Differential regulation of mRNA specific for beta 1- and beta 2-adrenergic receptors in human failing hearts. Evaluation of the absolute cardiac mRNA levels by two independent methods.

In human heart failure beta-adrenergic receptors are downregulated which contributes to the reduced responsiveness to positive inotropic beta-agonists in the diseased heart. The present study addressed the question whether the number of beta-adrenergic receptors in the failing human heart is regulated at the level of the mRNA and whether the absolute steady-state levels of subtype-specific mRNAs mirror the expression of receptor-subtype proteins in human heart. In a collaborative effort, two different and independent methods, performed in two independent laboratories, reverse transcription followed by polymerase chain reaction (RT-PCR) and RNase protection assays, were used to determine the absolute steady-state levels of beta 1- and beta 2-adrenergic receptor mRNAs in control (NF) and in failing human hearts. As determined by quantitative RT-PCR the beta 1-mRNA was significantly reduced from 0.98 +/- 0.12 (n = 10) to 0.49 +/- 0.11 pg/microgram total RNA in dilated cardiomyopathy (dCMP, n = 7) and to 0.40 +/- 0.11 pg/microgram total RNA in ischemic cardiomyopathy (iCMP, n = 8). The steady-state levels of mRNA specific for beta 2-adrenergic receptors also tended to be decreased but without reaching significance (NF: 0.16 +/- 0.05, dCMP: 0.11 +/- 0.03, iCMP: 0.13 +/- 0.04 pg/microgram total RNA).
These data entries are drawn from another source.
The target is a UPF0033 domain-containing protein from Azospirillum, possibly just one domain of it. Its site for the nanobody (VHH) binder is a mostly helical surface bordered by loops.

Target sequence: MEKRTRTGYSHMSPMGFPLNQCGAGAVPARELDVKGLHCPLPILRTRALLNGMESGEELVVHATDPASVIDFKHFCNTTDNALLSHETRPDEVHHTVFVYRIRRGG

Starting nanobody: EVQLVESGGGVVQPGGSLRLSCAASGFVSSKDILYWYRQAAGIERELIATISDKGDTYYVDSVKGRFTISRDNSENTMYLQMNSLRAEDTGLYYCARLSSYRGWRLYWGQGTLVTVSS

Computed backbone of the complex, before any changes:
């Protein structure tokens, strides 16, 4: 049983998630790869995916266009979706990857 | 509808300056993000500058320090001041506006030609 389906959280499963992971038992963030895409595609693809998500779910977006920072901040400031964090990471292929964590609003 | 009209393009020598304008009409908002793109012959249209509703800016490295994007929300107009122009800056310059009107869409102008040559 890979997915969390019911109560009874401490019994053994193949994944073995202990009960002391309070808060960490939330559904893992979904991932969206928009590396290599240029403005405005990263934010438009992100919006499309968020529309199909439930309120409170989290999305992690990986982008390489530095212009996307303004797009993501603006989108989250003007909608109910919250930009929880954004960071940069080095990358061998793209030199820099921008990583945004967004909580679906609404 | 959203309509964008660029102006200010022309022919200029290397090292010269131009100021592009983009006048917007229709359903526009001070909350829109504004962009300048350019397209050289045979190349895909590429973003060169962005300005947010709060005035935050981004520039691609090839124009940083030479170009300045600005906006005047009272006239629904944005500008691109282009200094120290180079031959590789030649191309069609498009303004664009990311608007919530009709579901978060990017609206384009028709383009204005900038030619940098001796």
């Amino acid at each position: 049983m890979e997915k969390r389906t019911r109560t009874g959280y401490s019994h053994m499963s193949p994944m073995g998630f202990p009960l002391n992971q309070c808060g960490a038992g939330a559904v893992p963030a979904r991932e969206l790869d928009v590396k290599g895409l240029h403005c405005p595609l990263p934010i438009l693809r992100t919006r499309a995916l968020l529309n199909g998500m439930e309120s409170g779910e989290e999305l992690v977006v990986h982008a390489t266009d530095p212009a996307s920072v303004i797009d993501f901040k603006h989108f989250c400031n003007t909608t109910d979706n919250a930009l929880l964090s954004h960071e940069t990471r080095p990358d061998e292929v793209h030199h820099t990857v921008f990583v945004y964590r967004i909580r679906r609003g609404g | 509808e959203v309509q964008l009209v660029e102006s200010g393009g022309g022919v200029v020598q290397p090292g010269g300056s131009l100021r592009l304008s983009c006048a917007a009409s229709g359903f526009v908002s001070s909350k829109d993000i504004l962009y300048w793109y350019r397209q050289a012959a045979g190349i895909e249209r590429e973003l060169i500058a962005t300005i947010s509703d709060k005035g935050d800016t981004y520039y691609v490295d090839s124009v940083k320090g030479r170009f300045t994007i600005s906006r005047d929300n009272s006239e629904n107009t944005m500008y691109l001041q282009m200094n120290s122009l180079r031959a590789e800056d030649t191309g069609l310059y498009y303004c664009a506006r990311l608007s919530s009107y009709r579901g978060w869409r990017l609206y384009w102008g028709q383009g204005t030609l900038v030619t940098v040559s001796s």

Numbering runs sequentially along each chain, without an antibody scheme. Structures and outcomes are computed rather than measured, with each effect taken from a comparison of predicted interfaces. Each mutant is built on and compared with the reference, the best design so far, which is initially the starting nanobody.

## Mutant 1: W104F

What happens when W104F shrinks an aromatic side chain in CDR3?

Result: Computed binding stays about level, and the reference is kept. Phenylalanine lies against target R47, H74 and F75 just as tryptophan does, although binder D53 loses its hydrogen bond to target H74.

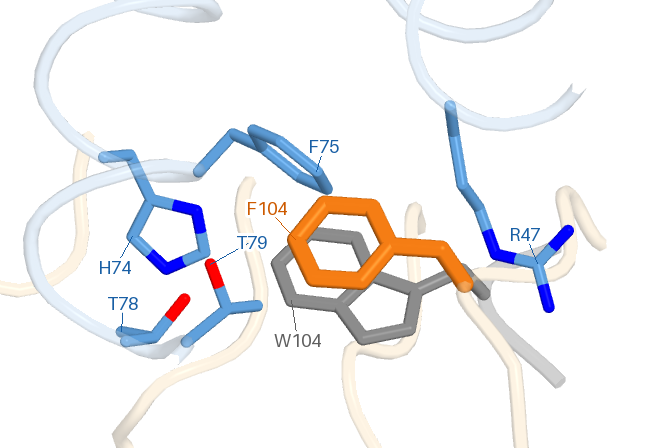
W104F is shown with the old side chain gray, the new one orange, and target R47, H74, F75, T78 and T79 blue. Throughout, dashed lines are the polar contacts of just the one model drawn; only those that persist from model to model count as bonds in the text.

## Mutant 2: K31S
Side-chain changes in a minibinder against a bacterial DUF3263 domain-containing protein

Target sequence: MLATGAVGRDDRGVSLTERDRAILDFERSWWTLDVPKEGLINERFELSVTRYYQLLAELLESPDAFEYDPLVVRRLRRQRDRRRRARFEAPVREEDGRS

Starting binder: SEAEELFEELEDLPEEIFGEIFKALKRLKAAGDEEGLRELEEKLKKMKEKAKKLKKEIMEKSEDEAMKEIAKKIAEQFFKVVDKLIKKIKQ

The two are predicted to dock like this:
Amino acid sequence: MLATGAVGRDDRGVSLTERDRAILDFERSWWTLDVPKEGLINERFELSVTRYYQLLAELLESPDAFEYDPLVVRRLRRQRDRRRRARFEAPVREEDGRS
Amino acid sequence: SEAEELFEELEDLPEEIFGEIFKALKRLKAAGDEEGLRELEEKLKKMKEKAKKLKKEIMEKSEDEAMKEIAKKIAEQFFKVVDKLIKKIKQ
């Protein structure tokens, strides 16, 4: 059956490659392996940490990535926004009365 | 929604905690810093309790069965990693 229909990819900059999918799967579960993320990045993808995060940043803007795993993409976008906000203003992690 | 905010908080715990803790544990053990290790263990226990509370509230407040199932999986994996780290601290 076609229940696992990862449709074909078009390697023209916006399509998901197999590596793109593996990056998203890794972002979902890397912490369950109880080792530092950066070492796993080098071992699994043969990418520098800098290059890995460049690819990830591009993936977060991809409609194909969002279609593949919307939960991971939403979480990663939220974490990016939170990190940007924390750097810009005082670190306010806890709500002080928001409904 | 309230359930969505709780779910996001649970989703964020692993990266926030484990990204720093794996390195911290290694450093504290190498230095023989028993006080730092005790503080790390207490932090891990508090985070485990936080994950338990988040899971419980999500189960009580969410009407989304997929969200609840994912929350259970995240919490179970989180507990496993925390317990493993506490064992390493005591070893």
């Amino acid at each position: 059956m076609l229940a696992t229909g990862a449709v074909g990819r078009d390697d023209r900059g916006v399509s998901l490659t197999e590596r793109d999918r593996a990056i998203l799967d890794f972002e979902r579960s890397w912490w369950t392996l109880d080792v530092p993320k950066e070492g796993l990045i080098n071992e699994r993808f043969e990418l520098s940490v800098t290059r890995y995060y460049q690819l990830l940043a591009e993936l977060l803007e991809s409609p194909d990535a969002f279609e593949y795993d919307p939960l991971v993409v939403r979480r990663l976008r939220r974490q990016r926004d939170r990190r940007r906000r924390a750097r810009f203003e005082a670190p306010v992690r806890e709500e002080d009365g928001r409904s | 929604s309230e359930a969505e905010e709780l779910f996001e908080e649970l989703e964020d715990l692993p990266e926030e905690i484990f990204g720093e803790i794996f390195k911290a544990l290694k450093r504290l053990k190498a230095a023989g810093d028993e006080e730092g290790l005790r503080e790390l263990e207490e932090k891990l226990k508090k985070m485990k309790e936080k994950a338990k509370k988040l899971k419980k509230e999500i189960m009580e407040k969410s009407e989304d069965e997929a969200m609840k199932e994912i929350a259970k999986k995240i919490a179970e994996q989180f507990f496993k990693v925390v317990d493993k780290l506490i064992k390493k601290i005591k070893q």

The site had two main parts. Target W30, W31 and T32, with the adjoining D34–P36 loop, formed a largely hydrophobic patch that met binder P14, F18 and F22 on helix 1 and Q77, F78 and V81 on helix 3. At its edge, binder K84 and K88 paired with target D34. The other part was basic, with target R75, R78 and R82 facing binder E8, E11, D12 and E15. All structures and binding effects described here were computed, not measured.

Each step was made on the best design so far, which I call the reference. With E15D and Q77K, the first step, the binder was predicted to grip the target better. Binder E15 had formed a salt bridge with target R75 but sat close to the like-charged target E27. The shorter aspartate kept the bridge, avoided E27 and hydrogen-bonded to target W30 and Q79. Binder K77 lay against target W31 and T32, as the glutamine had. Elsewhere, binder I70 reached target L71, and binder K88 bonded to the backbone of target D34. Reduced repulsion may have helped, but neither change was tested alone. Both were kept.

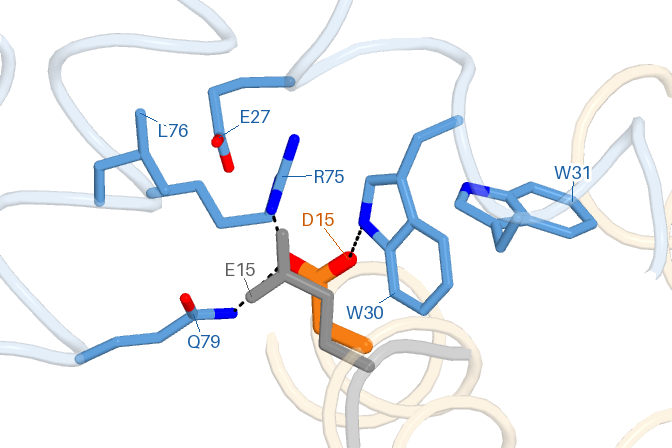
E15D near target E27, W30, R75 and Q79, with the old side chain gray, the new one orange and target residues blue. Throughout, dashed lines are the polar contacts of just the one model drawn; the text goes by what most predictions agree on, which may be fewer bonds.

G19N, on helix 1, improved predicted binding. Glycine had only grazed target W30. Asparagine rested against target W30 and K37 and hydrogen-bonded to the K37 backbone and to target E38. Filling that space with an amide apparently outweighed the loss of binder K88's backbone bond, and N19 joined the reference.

RNase protection assays revealed similar values. beta 1-mRNA was found to be significantly reduced from 1.22 +/- 0.22 in NF (n = 10) to 0.63 +/- 0.14 pg/microgram total RNA in dCMP (n = 5) and to 0.52 +/- 0.1 pg/microgram total RNA in iCMP (n = 8). The beta 2-mRNA also tended to be lower in dCMP and in iCMP as compared to NF but again without reaching significance (NF: 0.14 +/- 0.02, dCMP: 0.099 +/- 0.02, iCMP 0.107 +/- 0.02 pg/microgram total RNA). This is the first study to demonstrate in parallel by two different methods performed independently in two laboratories that the ratio of beta 1- and beta 2-adrenergic receptor densities in the left ventricle of the normal human heart of about 80/20 is closely related to the absolute steady state concentrations of their specific mRNA. In addition, the magnitude of the decrease in mRNA-levels of beta 1- and beta 2-adrenergic receptors in the failing human heart closely correlates with the decrease of the respective receptor proteins. These data suggest that the predominant regulation of beta-adrenergic receptors occurs at the mRNA level.